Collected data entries
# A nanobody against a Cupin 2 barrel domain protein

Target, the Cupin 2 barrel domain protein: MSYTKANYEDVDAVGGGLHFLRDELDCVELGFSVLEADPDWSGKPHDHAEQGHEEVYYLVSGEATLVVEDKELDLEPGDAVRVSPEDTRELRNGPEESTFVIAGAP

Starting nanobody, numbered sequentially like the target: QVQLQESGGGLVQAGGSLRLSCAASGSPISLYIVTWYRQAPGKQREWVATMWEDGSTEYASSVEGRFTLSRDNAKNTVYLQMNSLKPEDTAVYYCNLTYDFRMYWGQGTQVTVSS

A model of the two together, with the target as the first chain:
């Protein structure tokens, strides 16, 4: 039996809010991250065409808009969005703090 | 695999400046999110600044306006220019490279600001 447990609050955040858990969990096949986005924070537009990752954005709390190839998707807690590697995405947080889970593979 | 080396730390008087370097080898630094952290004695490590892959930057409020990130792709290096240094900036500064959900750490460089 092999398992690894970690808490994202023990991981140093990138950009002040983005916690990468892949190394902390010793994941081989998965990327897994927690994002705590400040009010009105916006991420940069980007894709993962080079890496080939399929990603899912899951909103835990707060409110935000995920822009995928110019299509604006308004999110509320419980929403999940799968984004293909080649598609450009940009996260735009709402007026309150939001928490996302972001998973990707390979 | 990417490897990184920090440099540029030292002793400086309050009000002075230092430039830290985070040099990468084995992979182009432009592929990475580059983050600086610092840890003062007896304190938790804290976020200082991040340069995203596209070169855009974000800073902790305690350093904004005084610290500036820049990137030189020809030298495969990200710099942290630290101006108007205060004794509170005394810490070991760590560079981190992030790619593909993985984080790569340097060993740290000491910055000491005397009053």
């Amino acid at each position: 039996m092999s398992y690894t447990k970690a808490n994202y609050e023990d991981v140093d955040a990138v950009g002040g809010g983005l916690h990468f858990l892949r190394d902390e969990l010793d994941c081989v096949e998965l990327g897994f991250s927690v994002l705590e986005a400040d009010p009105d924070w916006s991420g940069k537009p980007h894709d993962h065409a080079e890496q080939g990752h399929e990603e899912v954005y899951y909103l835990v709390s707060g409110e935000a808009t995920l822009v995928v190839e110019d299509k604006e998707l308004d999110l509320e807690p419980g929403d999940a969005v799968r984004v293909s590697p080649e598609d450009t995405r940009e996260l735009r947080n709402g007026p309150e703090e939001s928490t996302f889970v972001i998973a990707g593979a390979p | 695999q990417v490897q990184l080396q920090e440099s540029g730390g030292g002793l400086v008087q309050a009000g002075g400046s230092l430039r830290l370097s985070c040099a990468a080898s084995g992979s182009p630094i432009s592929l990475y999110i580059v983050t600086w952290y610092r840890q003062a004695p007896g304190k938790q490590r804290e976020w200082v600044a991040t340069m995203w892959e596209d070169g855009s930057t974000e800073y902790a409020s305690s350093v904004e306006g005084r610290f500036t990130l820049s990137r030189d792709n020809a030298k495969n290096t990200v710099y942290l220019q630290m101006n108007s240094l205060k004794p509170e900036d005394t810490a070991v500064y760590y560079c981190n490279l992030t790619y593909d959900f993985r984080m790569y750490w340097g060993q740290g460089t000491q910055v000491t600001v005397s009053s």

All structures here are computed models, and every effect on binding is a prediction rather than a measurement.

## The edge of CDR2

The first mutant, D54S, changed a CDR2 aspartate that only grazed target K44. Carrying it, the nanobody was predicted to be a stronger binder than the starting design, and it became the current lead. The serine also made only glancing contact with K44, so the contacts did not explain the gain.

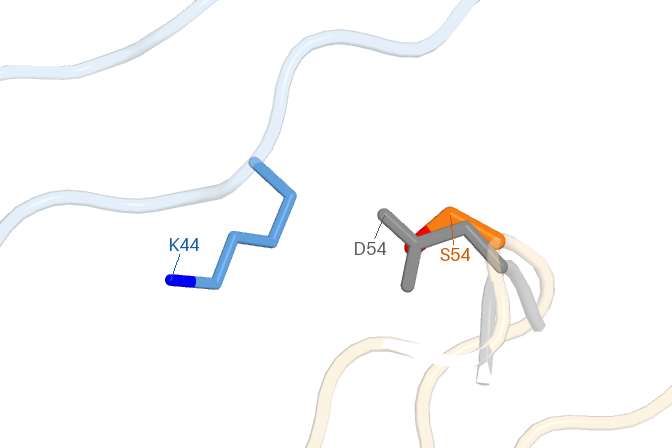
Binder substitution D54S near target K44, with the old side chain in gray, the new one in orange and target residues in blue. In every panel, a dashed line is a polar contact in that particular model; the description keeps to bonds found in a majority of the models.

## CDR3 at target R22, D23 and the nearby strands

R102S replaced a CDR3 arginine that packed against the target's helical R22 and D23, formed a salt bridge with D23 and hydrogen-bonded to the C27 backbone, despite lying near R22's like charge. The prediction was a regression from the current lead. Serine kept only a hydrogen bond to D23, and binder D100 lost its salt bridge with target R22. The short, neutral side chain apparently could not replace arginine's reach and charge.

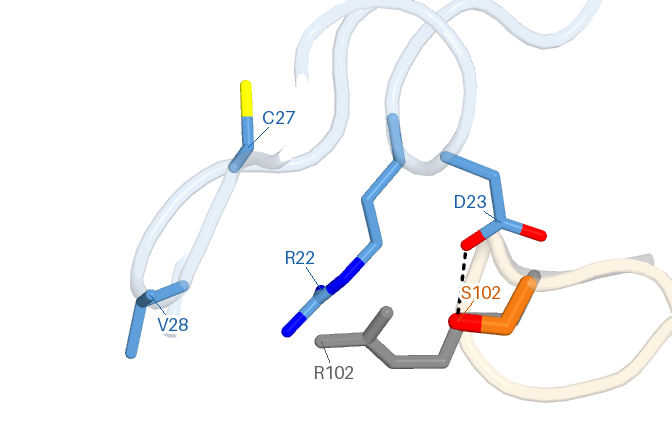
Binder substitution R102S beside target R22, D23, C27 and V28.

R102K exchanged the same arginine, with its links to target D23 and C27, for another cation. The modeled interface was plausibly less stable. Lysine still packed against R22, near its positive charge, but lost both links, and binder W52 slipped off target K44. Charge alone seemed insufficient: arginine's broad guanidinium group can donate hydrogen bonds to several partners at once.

TASK PROMPT
Reproduce the whole of the data, word for word, and omit its pictures.

WRITTEN REPLY
# A nanobody against a Cupin 2 barrel domain protein

Target, the Cupin 2 barrel domain protein: MSYTKANYEDVDAVGGGLHFLRDELDCVELGFSVLEADPDWSGKPHDHAEQGHEEVYYLVSGEATLVVEDKELDLEPGDAVRVSPEDTRELRNGPEESTFVIAGAP

Starting nanobody, numbered sequentially like the target: QVQLQESGGGLVQAGGSLRLSCAASGSPISLYIVTWYRQAPGKQREWVATMWEDGSTEYASSVEGRFTLSRDNAKNTVYLQMNSLKPEDTAVYYCNLTYDFRMYWGQGTQVTVSS

A model of the two together, with the target as the first chain:
């Protein structure tokens, strides 16, 4: 039996809010991250065409808009969005703090 | 695999400046999110600044306006220019490279600001 447990609050955040858990969990096949986005924070537009990752954005709390190839998707807690590697995405947080889970593979 | 080396730390008087370097080898630094952290004695490590892959930057409020990130792709290096240094900036500064959900750490460089 092999398992690894970690808490994202023990991981140093990138950009002040983005916690990468892949190394902390010793994941081989998965990327897994927690994002705590400040009010009105916006991420940069980007894709993962080079890496080939399929990603899912899951909103835990707060409110935000995920822009995928110019299509604006308004999110509320419980929403999940799968984004293909080649598609450009940009996260735009709402007026309150939001928490996302972001998973990707390979 | 990417490897990184920090440099540029030292002793400086309050009000002075230092430039830290985070040099990468084995992979182009432009592929990475580059983050600086610092840890003062007896304190938790804290976020200082991040340069995203596209070169855009974000800073902790305690350093904004005084610290500036820049990137030189020809030298495969990200710099942290630290101006108007205060004794509170005394810490070991760590560079981190992030790619593909993985984080790569340097060993740290000491910055000491005397009053």
């Amino acid at each position: 039996m092999s398992y690894t447990k970690a808490n994202y609050e023990d991981v140093d955040a990138v950009g002040g809010g983005l916690h990468f858990l892949r190394d902390e969990l010793d994941c081989v096949e998965l990327g897994f991250s927690v994002l705590e986005a400040d009010p009105d924070w916006s991420g940069k537009p980007h894709d993962h065409a080079e890496q080939g990752h399929e990603e899912v954005y899951y909103l835990v709390s707060g409110e935000a808009t995920l822009v995928v190839e110019d299509k604006e998707l308004d999110l509320e807690p419980g929403d999940a969005v799968r984004v293909s590697p080649e598609d450009t995405r940009e996260l735009r947080n709402g007026p309150e703090e939001s928490t996302f889970v972001i998973a990707g593979a390979p | 695999q990417v490897q990184l080396q920090e440099s540029g730390g030292g002793l400086v008087q309050a009000g002075g400046s230092l430039r830290l370097s985070c040099a990468a080898s084995g992979s182009p630094i432009s592929l990475y999110i580059v983050t600086w952290y610092r840890q003062a004695p007896g304190k938790q490590r804290e976020w200082v600044a991040t340069m995203w892959e596209d070169g855009s930057t974000e800073y902790a409020s305690s350093v904004e306006g005084r610290f500036t990130l820049s990137r030189d792709n020809a030298k495969n290096t990200v710099y942290l220019q630290m101006n108007s240094l205060k004794p509170e900036d005394t810490a070991v500064y760590y560079c981190n490279l992030t790619y593909d959900f993985r984080m790569y750490w340097g060993q740290g460089t000491q910055v000491t600001v005397s009053s």

All structures here are computed models, and every effect on binding is a prediction rather than a measurement.

## The edge of CDR2

The first mutant, D54S, changed a CDR2 aspartate that only grazed target K44. Carrying it, the nanobody was predicted to be a stronger binder than the starting design, and it became the current lead. The serine also made only glancing contact with K44, so the contacts did not explain the gain.

Binder substitution D54S near target K44, with the old side chain in gray, the new one in orange and target residues in blue. In every panel, a dashed line is a polar contact in that particular model; the description keeps to bonds found in a majority of the models.

## CDR3 at target R22, D23 and the nearby strands

R102S replaced a CDR3 arginine that packed against the target's helical R22 and D23, formed a salt bridge with D23 and hydrogen-bonded to the C27 backbone, despite lying near R22's like charge. The prediction was a regression from the current lead. Serine kept only a hydrogen bond to D23, and binder D100 lost its salt bridge with target R22. The short, neutral side chain apparently could not replace arginine's reach and charge.

Binder substitution R102S beside target R22, D23, C27 and V28.

R102K exchanged the same arginine, with its links to target D23 and C27, for another cation. The modeled interface was plausibly less stable. Lysine still packed against R22, near its positive charge, but lost both links, and binder W52 slipped off target K44. Charge alone seemed insufficient: arginine's broad guanidinium group can donate hydrogen bonds to several partners at once.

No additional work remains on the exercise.